#### Your objective
The lines needed are those below that contain the word "measured"; copy each one.

---- Information given

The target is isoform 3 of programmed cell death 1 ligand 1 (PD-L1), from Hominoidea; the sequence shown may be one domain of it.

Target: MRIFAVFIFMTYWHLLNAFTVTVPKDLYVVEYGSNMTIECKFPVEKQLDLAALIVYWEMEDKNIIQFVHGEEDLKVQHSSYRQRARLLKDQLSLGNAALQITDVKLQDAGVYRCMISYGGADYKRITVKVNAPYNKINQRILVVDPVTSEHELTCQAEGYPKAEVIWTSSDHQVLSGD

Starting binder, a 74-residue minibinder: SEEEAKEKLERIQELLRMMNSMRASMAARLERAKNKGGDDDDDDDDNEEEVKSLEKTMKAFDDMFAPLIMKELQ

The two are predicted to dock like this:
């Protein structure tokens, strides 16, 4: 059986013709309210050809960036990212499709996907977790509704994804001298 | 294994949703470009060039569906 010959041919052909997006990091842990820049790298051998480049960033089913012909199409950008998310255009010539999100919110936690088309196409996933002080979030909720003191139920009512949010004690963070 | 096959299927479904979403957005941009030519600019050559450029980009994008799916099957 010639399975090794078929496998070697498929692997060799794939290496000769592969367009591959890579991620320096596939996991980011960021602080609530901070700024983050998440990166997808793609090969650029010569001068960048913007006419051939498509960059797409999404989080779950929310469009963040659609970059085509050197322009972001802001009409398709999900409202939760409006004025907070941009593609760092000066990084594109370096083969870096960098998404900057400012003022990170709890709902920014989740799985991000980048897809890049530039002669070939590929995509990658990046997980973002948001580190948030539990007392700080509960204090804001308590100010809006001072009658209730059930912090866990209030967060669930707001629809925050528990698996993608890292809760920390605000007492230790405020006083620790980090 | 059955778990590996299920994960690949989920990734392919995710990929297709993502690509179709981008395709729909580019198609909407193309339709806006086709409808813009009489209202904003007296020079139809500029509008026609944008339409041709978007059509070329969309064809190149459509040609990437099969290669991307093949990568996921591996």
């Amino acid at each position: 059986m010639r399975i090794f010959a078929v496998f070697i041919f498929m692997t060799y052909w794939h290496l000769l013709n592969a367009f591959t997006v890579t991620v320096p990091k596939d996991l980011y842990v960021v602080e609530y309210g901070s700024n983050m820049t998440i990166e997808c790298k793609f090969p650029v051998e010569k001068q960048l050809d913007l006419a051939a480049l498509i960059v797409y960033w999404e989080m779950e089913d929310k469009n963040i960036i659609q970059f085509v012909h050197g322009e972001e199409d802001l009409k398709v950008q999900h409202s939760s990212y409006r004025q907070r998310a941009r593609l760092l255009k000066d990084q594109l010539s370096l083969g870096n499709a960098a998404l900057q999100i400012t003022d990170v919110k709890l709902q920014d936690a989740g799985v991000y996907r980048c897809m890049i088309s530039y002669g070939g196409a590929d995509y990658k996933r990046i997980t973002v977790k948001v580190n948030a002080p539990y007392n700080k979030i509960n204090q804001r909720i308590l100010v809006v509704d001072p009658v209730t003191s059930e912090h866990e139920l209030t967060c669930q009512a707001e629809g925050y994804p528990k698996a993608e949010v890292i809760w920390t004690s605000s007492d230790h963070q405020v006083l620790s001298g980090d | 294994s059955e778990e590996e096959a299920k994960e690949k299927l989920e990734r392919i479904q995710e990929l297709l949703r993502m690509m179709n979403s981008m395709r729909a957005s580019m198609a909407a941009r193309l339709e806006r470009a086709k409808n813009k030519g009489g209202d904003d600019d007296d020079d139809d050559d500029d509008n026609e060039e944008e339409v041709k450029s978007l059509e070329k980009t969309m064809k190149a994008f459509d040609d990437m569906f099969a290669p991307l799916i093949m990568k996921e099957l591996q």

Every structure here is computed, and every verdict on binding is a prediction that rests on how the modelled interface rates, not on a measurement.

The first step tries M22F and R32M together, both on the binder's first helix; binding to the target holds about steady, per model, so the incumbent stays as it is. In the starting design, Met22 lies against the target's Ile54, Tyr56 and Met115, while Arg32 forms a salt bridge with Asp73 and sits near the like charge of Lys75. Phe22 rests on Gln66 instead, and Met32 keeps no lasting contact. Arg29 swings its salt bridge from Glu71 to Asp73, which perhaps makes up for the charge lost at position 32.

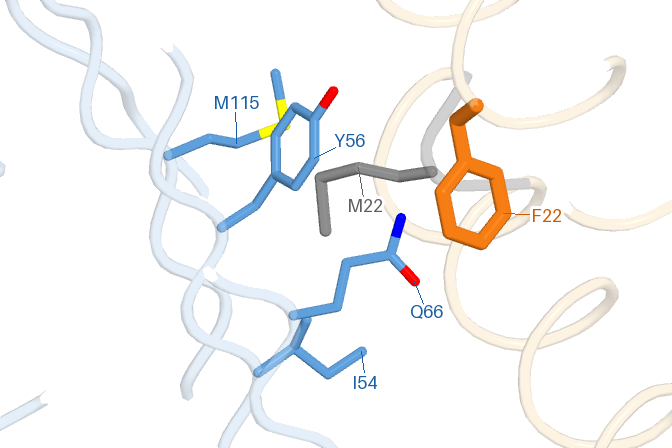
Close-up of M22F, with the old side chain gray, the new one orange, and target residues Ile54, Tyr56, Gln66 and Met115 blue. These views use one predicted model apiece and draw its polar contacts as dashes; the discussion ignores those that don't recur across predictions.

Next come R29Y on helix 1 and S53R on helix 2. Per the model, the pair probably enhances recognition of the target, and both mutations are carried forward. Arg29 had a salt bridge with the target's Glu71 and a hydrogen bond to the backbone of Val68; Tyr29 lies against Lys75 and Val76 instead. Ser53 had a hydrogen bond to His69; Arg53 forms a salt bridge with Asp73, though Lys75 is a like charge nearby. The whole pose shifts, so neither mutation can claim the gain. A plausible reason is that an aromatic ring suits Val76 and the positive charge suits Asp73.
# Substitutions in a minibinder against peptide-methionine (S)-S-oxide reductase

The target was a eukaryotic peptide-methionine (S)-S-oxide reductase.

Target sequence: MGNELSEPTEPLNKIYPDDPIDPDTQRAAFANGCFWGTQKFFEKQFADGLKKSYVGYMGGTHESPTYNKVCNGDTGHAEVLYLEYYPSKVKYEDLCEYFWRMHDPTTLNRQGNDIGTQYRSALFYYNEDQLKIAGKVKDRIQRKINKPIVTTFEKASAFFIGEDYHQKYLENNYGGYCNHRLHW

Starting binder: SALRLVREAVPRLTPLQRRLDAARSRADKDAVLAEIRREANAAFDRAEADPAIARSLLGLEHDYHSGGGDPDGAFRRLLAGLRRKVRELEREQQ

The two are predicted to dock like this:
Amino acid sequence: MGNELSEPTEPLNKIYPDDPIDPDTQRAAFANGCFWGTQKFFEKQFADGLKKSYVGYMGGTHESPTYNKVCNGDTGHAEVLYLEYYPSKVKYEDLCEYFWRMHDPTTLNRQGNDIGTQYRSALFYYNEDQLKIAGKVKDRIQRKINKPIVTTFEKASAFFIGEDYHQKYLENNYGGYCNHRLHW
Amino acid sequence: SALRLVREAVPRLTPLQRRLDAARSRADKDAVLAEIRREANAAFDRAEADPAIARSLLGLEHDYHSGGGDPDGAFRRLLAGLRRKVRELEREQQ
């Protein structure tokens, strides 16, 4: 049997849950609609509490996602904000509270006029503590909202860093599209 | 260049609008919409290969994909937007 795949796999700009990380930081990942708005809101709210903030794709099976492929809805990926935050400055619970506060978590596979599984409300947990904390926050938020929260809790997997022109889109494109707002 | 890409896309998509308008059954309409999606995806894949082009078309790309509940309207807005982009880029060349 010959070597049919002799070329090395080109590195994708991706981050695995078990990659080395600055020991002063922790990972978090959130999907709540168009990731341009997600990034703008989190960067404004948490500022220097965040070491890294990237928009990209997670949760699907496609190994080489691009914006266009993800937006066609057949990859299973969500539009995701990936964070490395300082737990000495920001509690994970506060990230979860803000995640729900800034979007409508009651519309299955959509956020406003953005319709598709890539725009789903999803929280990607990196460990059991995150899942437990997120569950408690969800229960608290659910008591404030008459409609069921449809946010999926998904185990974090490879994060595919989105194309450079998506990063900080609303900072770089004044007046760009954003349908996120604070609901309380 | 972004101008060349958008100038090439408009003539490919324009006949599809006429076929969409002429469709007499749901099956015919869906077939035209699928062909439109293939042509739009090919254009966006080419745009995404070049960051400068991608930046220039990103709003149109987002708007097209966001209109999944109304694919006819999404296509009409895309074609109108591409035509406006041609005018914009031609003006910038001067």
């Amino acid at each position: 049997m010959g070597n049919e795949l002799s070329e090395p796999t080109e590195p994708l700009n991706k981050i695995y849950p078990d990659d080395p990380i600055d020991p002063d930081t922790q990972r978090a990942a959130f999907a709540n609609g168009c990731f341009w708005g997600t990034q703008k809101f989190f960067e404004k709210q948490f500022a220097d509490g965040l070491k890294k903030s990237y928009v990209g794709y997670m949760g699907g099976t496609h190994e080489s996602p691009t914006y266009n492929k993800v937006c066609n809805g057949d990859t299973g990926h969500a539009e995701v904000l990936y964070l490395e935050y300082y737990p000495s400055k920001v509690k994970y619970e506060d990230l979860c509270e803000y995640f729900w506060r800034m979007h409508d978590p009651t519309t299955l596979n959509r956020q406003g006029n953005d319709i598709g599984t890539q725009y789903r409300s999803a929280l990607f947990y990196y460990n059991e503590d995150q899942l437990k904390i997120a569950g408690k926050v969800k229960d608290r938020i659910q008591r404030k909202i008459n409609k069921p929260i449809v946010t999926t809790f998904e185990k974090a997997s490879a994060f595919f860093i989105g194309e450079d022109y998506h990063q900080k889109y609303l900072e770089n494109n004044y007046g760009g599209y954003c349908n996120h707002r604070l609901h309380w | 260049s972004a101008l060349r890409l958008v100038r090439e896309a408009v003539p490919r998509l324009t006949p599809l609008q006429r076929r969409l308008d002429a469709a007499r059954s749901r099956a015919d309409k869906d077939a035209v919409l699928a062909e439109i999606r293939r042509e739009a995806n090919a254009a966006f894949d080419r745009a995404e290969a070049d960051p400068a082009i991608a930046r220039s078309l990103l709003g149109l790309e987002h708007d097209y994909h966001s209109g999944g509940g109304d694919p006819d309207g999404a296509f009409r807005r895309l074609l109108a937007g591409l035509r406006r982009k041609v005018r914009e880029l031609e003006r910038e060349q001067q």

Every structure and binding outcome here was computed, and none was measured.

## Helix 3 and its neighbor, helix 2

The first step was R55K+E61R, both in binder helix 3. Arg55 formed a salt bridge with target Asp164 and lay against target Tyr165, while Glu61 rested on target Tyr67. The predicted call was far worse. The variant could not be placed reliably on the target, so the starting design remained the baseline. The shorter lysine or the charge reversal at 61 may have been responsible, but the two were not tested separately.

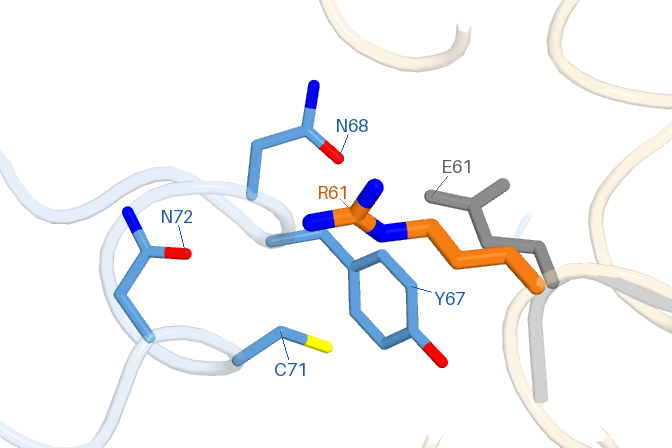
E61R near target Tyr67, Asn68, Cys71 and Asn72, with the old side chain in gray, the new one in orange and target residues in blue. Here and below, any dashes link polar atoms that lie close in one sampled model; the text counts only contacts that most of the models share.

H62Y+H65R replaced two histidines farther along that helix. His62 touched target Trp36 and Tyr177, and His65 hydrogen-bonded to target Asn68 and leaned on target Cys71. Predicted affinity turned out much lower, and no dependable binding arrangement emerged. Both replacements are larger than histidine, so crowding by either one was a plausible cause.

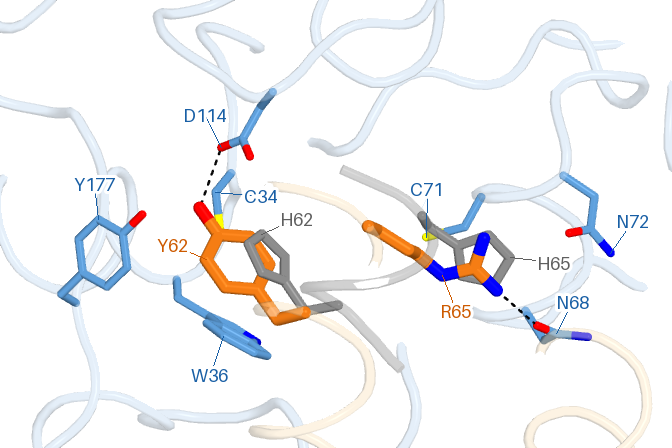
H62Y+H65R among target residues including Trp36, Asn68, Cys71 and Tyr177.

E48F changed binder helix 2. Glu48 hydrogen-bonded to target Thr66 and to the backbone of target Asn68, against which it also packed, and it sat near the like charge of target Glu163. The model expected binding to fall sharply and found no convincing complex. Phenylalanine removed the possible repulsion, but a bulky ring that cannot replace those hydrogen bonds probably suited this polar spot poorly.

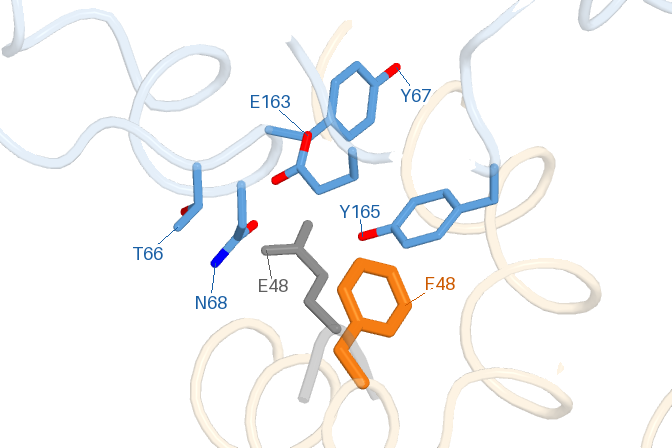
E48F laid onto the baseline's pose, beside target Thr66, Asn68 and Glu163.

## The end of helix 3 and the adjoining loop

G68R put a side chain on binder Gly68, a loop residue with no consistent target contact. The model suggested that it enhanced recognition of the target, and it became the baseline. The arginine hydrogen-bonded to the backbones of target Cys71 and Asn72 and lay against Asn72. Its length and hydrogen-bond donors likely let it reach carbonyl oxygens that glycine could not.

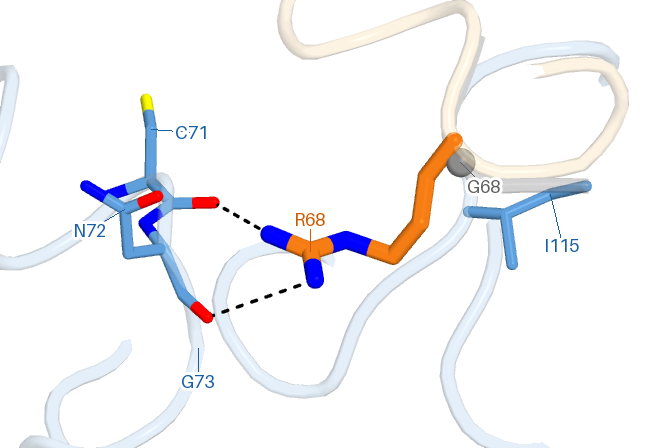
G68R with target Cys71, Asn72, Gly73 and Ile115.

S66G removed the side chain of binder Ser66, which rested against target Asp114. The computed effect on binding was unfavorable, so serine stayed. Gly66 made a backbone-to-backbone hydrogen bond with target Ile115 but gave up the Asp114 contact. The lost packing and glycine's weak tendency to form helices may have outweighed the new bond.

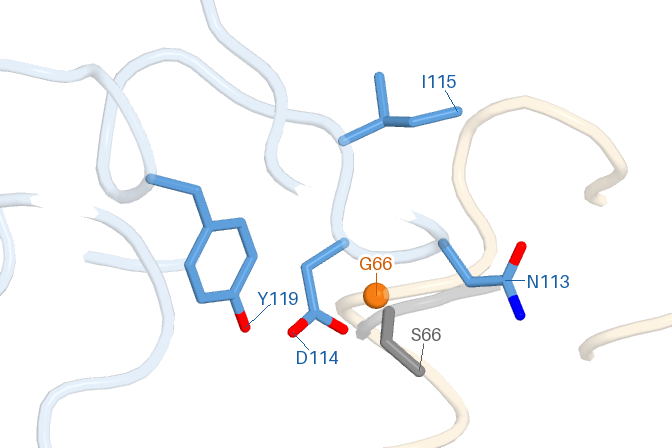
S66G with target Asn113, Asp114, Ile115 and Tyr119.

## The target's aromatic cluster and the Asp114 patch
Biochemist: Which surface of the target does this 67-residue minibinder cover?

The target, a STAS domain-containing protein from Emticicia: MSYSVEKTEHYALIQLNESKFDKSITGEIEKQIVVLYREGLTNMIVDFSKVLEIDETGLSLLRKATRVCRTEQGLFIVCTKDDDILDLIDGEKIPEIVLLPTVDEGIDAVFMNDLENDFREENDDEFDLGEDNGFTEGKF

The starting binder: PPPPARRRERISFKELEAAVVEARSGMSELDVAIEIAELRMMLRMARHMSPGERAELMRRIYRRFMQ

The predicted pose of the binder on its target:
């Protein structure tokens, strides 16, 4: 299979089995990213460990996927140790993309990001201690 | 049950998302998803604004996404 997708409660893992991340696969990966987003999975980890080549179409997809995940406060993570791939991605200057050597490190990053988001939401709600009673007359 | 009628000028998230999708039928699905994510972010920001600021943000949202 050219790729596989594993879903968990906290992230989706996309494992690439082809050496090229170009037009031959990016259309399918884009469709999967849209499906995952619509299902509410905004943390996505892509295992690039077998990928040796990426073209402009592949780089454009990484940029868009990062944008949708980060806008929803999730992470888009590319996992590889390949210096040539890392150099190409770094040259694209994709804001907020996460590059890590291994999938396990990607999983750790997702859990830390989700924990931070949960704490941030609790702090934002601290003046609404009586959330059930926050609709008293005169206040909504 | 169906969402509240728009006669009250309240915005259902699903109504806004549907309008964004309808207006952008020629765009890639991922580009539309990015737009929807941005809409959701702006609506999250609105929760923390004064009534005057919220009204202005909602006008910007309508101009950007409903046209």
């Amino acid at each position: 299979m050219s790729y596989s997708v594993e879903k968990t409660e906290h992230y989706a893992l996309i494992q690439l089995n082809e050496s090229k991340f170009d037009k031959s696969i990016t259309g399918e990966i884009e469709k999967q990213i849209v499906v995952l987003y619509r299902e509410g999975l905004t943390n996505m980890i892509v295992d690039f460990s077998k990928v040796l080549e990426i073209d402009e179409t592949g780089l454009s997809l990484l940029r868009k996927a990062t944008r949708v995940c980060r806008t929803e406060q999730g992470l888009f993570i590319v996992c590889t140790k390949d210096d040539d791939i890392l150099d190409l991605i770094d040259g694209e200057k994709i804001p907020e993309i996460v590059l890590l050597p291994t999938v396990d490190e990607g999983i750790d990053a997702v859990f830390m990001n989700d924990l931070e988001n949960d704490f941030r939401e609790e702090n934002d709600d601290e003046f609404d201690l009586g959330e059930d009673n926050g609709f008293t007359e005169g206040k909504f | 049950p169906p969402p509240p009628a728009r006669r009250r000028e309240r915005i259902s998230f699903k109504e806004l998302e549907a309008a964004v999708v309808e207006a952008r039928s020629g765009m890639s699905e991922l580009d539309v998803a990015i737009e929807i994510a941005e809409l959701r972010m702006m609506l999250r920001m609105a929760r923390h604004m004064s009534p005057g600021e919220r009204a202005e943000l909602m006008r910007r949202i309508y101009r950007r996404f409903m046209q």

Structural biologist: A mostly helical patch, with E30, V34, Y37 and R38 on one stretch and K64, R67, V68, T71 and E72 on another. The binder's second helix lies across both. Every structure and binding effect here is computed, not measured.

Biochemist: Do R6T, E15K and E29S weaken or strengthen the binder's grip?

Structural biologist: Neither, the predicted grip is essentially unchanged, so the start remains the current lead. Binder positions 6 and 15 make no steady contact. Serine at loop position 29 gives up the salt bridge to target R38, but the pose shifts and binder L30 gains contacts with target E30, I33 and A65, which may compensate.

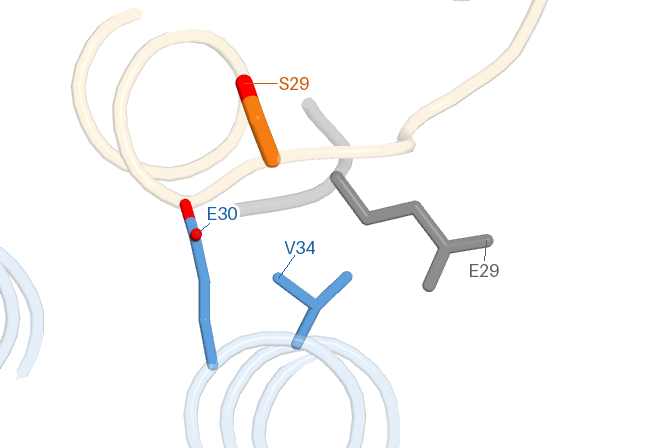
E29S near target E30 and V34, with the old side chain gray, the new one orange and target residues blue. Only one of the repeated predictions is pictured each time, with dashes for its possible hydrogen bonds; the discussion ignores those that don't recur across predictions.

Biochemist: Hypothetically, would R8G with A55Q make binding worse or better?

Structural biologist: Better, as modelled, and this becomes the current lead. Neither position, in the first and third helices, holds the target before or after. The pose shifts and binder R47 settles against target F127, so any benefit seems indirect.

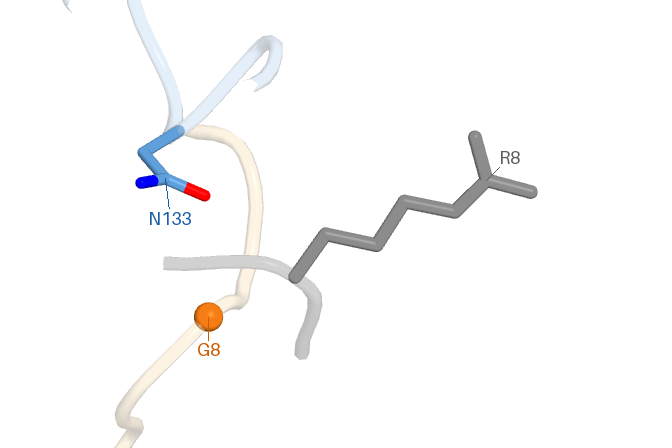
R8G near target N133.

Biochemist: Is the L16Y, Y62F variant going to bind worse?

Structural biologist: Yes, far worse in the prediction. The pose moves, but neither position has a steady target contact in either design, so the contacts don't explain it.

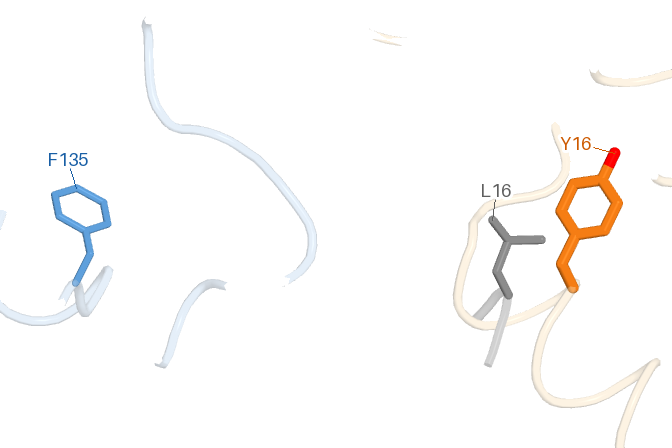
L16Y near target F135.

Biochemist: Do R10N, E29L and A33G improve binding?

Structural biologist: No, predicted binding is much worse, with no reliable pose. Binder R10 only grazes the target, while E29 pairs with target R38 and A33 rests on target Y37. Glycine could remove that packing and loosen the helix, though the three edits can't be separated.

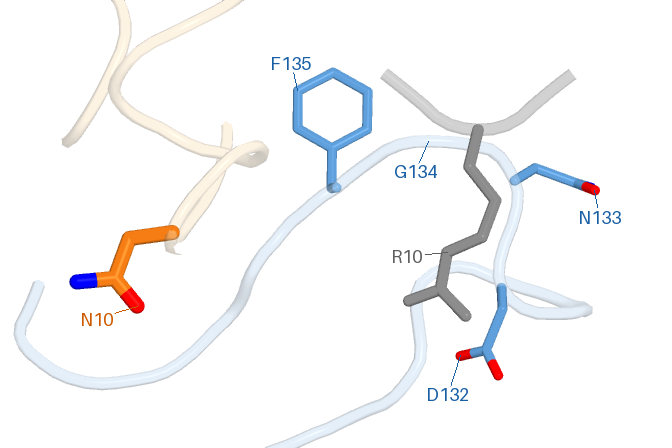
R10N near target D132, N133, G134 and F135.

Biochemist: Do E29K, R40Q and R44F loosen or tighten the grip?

--------

#### Worked solution
Every structure and binding outcome here was computed, and none was measured.
Structural biologist: A mostly helical patch, with E30, V34, Y37 and R38 on one stretch and K64, R67, V68, T71 and E72 on another. The binder's second helix lies across both. Every structure and binding effect here is computed, not measured.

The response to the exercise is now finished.